══ Source data ══

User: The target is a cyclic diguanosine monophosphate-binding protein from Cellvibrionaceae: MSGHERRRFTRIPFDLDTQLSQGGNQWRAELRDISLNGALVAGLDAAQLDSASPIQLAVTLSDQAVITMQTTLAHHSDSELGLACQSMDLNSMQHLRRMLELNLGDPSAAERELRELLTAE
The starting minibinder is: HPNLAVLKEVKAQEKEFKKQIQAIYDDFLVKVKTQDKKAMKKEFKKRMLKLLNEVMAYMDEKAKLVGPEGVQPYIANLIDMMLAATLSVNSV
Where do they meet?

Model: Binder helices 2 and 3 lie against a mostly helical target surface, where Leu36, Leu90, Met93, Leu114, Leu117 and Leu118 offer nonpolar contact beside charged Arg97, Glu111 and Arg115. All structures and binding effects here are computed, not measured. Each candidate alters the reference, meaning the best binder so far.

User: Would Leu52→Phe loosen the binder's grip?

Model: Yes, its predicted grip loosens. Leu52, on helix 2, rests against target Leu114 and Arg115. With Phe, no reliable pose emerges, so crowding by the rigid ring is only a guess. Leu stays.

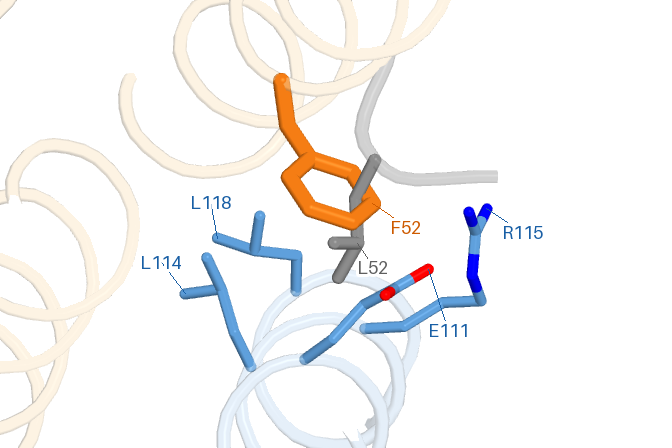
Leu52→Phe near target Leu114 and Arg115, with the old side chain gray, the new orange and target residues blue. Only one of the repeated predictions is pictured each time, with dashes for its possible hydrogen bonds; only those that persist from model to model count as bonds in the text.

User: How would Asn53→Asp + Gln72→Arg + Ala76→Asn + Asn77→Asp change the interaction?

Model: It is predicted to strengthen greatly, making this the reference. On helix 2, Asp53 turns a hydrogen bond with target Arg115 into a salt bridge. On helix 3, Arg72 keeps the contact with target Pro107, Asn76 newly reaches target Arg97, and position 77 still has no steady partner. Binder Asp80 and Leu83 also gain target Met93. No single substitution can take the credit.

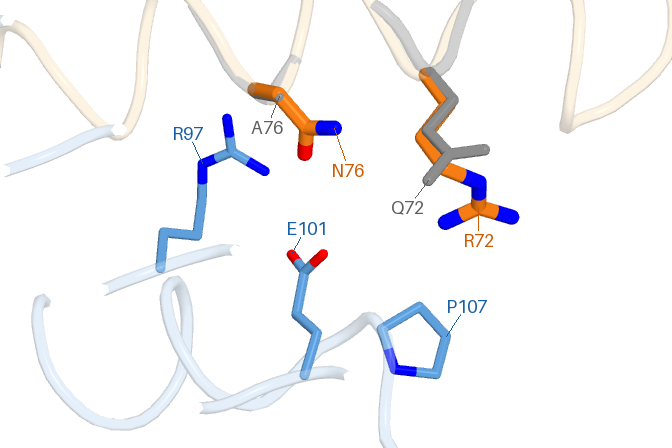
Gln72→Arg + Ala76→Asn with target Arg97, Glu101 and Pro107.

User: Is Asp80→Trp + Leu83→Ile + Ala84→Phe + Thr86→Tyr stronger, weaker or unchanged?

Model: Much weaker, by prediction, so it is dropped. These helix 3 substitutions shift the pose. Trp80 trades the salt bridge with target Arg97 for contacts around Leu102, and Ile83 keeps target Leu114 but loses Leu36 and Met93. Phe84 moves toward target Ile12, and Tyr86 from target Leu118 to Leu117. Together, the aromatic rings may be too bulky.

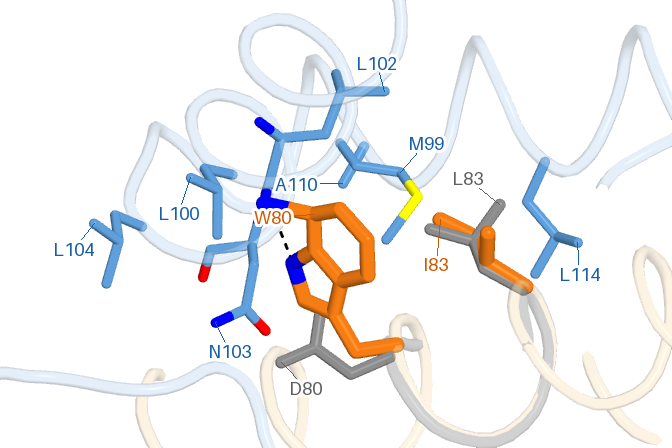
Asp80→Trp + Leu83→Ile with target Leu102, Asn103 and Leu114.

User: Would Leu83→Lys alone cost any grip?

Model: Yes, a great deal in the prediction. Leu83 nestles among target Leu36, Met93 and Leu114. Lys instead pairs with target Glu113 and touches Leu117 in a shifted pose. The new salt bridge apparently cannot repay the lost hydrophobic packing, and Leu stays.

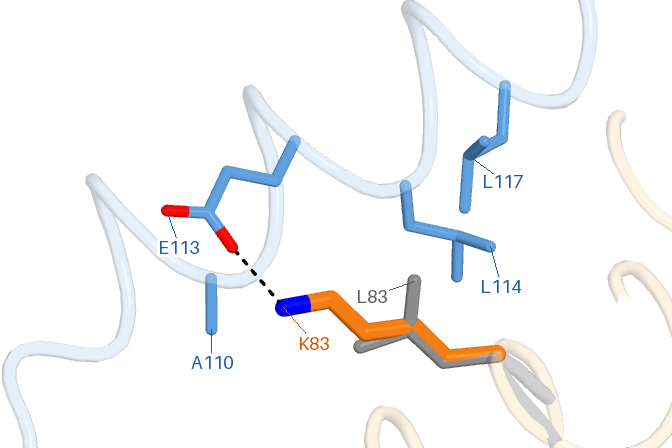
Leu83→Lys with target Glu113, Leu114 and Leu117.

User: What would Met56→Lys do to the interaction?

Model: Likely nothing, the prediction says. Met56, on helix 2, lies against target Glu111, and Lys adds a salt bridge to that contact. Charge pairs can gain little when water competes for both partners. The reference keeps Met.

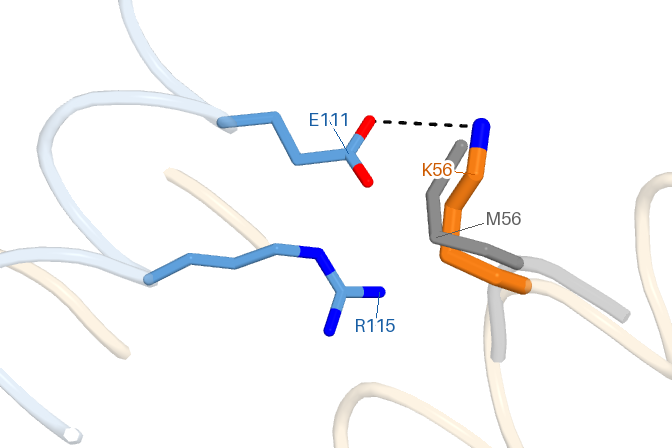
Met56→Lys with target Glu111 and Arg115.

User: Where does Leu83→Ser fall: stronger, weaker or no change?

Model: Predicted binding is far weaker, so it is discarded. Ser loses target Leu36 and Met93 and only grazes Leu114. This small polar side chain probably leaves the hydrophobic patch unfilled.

═══

* [Requirement]:
From the line containing "User: How would" through the last line of the entries, both included, print each line exactly and omit any picture.

* [Solved exercise]:
User: How would Asn53→Asp + Gln72→Arg + Ala76→Asn + Asn77→Asp change the interaction?

Model: It is predicted to strengthen greatly, making this the reference. On helix 2, Asp53 turns a hydrogen bond with target Arg115 into a salt bridge. On helix 3, Arg72 keeps the contact with target Pro107, Asn76 newly reaches target Arg97, and position 77 still has no steady partner. Binder Asp80 and Leu83 also gain target Met93. No single substitution can take the credit.

Gln72→Arg + Ala76→Asn with target Arg97, Glu101 and Pro107.

User: Is Asp80→Trp + Leu83→Ile + Ala84→Phe + Thr86→Tyr stronger, weaker or unchanged?

Model: Much weaker, by prediction, so it is dropped. These helix 3 substitutions shift the pose. Trp80 trades the salt bridge with target Arg97 for contacts around Leu102, and Ile83 keeps target Leu114 but loses Leu36 and Met93. Phe84 moves toward target Ile12, and Tyr86 from target Leu118 to Leu117. Together, the aromatic rings may be too bulky.

Asp80→Trp + Leu83→Ile with target Leu102, Asn103 and Leu114.

User: Would Leu83→Lys alone cost any grip?

Model: Yes, a great deal in the prediction. Leu83 nestles among target Leu36, Met93 and Leu114. Lys instead pairs with target Glu113 and touches Leu117 in a shifted pose. The new salt bridge apparently cannot repay the lost hydrophobic packing, and Leu stays.

Leu83→Lys with target Glu113, Leu114 and Leu117.

User: What would Met56→Lys do to the interaction?

Model: Likely nothing, the prediction says. Met56, on helix 2, lies against target Glu111, and Lys adds a salt bridge to that contact. Charge pairs can gain little when water competes for both partners. The reference keeps Met.

Met56→Lys with target Glu111 and Arg115.

User: Where does Leu83→Ser fall: stronger, weaker or no change?

Model: Predicted binding is far weaker, so it is discarded. Ser loses target Leu36 and Met93 and only grazes Leu114. This small polar side chain probably leaves the hydrophobic patch unfilled.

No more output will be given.